## Task description
Out of the material that follows, write out exactly the lines from the line with "R37K is shown" to the line with "Q: Does N14Y+L30P", both ends included, and no others.

START Provided entries

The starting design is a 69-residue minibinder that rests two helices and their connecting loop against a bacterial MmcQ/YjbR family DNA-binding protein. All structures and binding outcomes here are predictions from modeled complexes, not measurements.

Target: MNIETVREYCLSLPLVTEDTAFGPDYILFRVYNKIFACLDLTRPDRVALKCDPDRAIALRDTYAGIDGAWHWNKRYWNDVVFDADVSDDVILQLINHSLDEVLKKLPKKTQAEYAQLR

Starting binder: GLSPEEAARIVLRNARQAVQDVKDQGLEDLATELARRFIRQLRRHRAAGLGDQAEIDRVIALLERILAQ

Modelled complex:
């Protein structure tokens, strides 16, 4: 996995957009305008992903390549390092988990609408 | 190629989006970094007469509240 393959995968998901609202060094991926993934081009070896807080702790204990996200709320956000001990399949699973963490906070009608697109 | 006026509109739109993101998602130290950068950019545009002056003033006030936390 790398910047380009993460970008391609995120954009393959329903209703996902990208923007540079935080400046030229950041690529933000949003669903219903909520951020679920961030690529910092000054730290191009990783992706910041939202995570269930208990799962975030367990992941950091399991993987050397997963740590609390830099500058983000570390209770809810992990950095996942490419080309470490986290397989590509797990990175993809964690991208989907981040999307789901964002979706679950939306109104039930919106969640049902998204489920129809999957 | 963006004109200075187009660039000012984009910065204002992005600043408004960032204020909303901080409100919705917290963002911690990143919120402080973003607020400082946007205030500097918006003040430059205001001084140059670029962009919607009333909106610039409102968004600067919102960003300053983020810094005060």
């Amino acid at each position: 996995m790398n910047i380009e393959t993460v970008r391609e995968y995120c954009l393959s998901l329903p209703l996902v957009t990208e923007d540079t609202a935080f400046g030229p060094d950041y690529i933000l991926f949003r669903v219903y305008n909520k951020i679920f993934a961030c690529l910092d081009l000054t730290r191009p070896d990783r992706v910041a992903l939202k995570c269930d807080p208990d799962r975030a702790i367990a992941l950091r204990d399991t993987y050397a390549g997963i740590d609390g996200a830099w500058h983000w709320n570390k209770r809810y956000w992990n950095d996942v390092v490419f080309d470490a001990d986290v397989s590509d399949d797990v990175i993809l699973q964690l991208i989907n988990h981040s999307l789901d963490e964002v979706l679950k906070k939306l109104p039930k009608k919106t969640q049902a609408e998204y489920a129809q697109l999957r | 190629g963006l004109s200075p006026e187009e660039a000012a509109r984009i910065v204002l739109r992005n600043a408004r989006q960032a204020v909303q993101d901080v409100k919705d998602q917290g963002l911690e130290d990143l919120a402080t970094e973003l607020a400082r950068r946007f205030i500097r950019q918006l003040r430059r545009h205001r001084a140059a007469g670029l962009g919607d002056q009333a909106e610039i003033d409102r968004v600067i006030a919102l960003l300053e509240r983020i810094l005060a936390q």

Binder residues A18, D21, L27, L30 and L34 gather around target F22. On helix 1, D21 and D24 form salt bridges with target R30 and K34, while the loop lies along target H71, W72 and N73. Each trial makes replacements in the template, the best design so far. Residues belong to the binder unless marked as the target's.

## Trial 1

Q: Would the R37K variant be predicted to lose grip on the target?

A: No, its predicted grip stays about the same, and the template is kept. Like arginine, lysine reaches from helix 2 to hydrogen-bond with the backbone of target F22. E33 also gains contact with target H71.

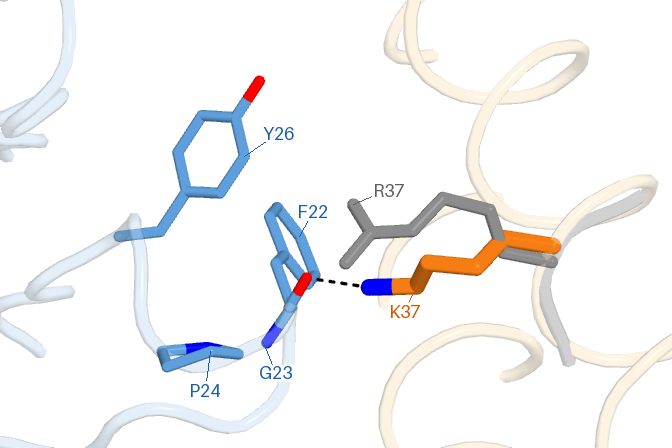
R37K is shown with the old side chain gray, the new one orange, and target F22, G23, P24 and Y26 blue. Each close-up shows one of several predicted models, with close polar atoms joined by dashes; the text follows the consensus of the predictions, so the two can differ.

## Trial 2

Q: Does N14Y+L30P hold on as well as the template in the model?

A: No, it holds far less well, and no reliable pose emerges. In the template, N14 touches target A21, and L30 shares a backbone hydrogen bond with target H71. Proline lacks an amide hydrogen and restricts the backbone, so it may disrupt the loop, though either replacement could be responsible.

END Provided entries

## Result of the exercise
R37K is shown with the old side chain gray, the new one orange, and target F22, G23, P24 and Y26 blue. Each close-up shows one of several predicted models, with close polar atoms joined by dashes; the text follows the consensus of the predictions, so the two can differ.

## Trial 2

Q: Does N14Y+L30P hold on as well as the template in the model?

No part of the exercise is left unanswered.